Sure, if you already have the knowledge and can do it faster than the AI, you can do it yourself.

But a beginner in system administration can also do it fast.


I do not think that is a good thing in the long run. More people in fields they know absolutely nothing about? That does not sound like a good thing to me. I am going to become a chemical engineer (something I know absolutely nothing about) or some shit and have an LLM with me doing my job for me. Sounds good I guess?


[flagged]


He has a point, that's quite depressing that a work you had to think and act in order to solve hard problems now became almost the same as scanning barcodes in any supermarket, and it's outright sad that most people are happy about it and being snarky towards anyone that points the hardships that come with it.

Philosophically speaking (not practically) it's like living the industrial revolution again. It's lit! But it's also terrifying and saddening.

Personally it makes me want to savor each day as the world would never be the same again.
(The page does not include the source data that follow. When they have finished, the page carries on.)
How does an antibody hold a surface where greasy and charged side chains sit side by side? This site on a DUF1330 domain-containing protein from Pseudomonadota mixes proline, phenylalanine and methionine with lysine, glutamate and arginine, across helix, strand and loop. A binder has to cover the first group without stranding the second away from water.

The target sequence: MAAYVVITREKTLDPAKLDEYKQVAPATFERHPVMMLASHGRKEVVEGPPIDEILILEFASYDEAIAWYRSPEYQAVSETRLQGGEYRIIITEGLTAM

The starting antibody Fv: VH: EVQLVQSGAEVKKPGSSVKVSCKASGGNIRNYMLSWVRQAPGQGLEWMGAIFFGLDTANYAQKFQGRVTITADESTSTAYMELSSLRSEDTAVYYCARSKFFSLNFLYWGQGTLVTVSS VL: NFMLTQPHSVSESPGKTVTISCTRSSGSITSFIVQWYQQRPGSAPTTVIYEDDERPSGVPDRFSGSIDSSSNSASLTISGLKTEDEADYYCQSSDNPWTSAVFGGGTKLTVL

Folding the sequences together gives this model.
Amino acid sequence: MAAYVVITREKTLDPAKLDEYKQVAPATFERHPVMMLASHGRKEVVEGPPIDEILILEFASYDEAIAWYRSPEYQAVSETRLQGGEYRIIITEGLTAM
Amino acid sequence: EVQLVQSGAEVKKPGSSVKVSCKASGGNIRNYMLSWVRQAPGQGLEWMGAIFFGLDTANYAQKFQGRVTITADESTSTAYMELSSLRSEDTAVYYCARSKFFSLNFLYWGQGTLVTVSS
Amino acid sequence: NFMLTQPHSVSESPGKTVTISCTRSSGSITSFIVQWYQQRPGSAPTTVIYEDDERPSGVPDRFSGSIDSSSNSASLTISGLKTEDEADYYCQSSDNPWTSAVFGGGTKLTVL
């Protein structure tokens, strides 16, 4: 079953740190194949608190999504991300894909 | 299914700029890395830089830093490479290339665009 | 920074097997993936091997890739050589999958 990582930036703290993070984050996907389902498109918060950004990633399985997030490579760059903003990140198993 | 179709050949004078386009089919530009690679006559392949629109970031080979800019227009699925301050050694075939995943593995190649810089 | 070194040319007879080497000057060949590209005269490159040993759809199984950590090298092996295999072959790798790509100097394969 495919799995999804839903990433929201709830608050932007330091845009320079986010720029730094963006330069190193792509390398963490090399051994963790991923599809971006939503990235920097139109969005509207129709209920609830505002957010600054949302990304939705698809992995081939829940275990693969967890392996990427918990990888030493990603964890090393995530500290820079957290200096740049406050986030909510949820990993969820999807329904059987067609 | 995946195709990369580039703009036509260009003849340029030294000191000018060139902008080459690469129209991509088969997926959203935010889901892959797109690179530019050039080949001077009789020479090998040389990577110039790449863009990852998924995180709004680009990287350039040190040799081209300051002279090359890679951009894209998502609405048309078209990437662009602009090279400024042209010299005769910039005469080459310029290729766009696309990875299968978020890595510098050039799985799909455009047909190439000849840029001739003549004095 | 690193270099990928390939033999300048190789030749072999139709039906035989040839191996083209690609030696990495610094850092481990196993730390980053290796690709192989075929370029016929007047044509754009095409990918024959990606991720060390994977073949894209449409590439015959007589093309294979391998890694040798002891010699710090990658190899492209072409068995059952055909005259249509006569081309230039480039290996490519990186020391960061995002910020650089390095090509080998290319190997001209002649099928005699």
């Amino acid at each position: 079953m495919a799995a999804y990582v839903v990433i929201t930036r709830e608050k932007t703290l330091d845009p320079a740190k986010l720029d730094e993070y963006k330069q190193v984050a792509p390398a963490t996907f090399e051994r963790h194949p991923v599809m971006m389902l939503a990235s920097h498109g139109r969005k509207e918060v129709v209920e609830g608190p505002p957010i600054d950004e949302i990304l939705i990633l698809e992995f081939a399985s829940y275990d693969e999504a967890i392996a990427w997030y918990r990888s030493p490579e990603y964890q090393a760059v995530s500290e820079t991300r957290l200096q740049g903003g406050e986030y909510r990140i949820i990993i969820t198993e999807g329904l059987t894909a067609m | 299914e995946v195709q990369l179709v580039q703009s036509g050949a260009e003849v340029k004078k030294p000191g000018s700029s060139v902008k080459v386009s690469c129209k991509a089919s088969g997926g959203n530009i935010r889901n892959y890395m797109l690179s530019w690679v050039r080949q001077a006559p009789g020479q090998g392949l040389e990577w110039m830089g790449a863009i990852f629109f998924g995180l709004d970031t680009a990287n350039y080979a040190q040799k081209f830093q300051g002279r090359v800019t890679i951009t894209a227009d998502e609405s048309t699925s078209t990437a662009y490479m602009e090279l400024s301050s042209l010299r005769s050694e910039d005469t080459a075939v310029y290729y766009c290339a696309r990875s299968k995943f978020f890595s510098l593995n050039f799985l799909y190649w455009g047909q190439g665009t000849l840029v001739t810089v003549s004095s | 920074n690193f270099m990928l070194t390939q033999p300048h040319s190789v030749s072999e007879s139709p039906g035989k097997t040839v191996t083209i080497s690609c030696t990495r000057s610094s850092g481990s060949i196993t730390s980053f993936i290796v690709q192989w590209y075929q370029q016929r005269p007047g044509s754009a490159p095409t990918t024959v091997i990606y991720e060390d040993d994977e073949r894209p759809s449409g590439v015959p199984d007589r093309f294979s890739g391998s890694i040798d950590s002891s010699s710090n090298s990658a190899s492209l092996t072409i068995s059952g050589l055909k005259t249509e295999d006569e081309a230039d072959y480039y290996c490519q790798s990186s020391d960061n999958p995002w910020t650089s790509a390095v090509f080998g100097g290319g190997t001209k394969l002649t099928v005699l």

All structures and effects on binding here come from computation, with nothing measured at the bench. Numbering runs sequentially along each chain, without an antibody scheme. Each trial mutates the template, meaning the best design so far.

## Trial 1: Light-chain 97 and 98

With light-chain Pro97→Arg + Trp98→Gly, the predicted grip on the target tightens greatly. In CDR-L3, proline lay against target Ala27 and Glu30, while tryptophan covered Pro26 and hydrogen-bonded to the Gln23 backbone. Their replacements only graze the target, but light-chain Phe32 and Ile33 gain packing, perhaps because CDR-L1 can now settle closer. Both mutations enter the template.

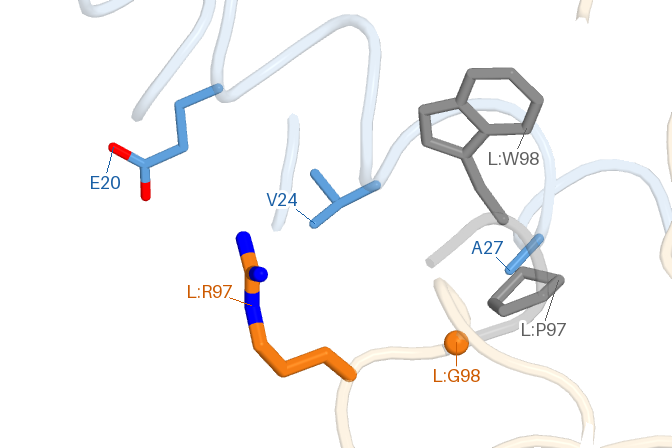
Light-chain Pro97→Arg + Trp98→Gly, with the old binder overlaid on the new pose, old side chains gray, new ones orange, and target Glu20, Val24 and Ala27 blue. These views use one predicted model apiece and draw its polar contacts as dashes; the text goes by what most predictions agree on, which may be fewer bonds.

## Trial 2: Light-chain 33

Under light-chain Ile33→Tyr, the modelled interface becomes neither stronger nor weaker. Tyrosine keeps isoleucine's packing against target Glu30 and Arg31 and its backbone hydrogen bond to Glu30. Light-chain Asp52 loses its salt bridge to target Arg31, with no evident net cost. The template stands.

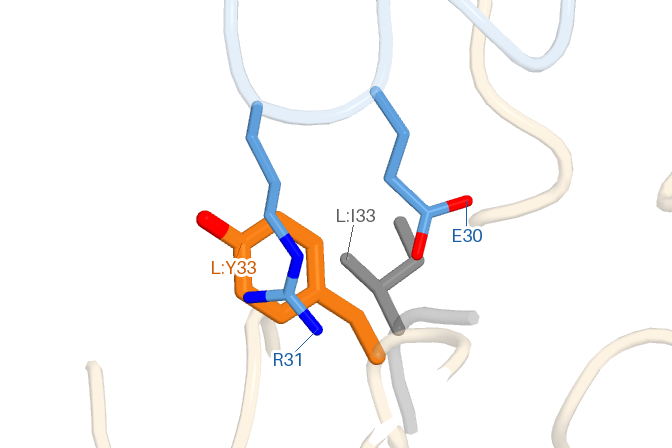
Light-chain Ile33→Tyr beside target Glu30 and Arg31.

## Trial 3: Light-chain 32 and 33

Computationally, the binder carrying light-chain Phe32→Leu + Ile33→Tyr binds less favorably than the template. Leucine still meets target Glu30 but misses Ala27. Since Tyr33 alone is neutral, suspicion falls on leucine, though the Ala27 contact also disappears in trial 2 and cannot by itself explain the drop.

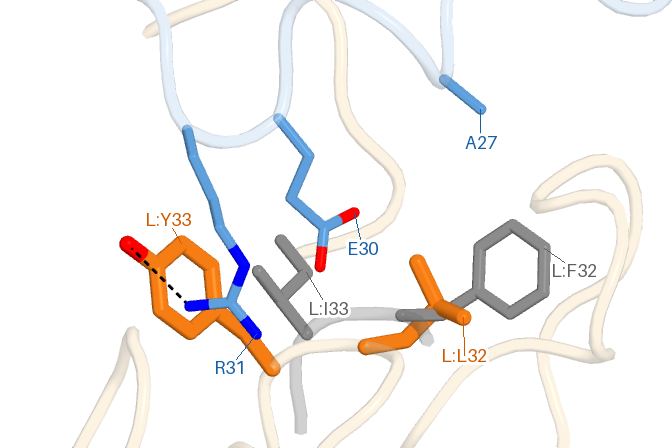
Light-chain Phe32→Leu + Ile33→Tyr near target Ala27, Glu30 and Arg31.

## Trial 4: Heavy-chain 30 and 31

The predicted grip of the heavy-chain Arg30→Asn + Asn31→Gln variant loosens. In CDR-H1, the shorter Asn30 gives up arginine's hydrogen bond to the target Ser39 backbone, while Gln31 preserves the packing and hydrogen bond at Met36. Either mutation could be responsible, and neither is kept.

If these tools make your job as easy as scanning barcodes then you really weren't working on anything interesting anyways.


Thank you for rubbing extra salt into the wound.

I mean most software engineering jobs are not especially exciting. I have done web dev for smaller companies that never had more than a few hundred concurrent users. It is boring CRUD apps all day every day.

Still at least you could have a bit of fun with the technical challenges. Now with AI it becomes completely mind numbing.


I'm with you on this. I'm pouring one out for human skill because I think our ability to do a lot of creative work (coding included) is on the brink of extinction. But I definitely think these are the future


The interesting part of my job is unchanged. Thinking through the design, UX, architecture, code structure, etc were always where I found the fun / challenge. Typing was never the part I was overly fond of.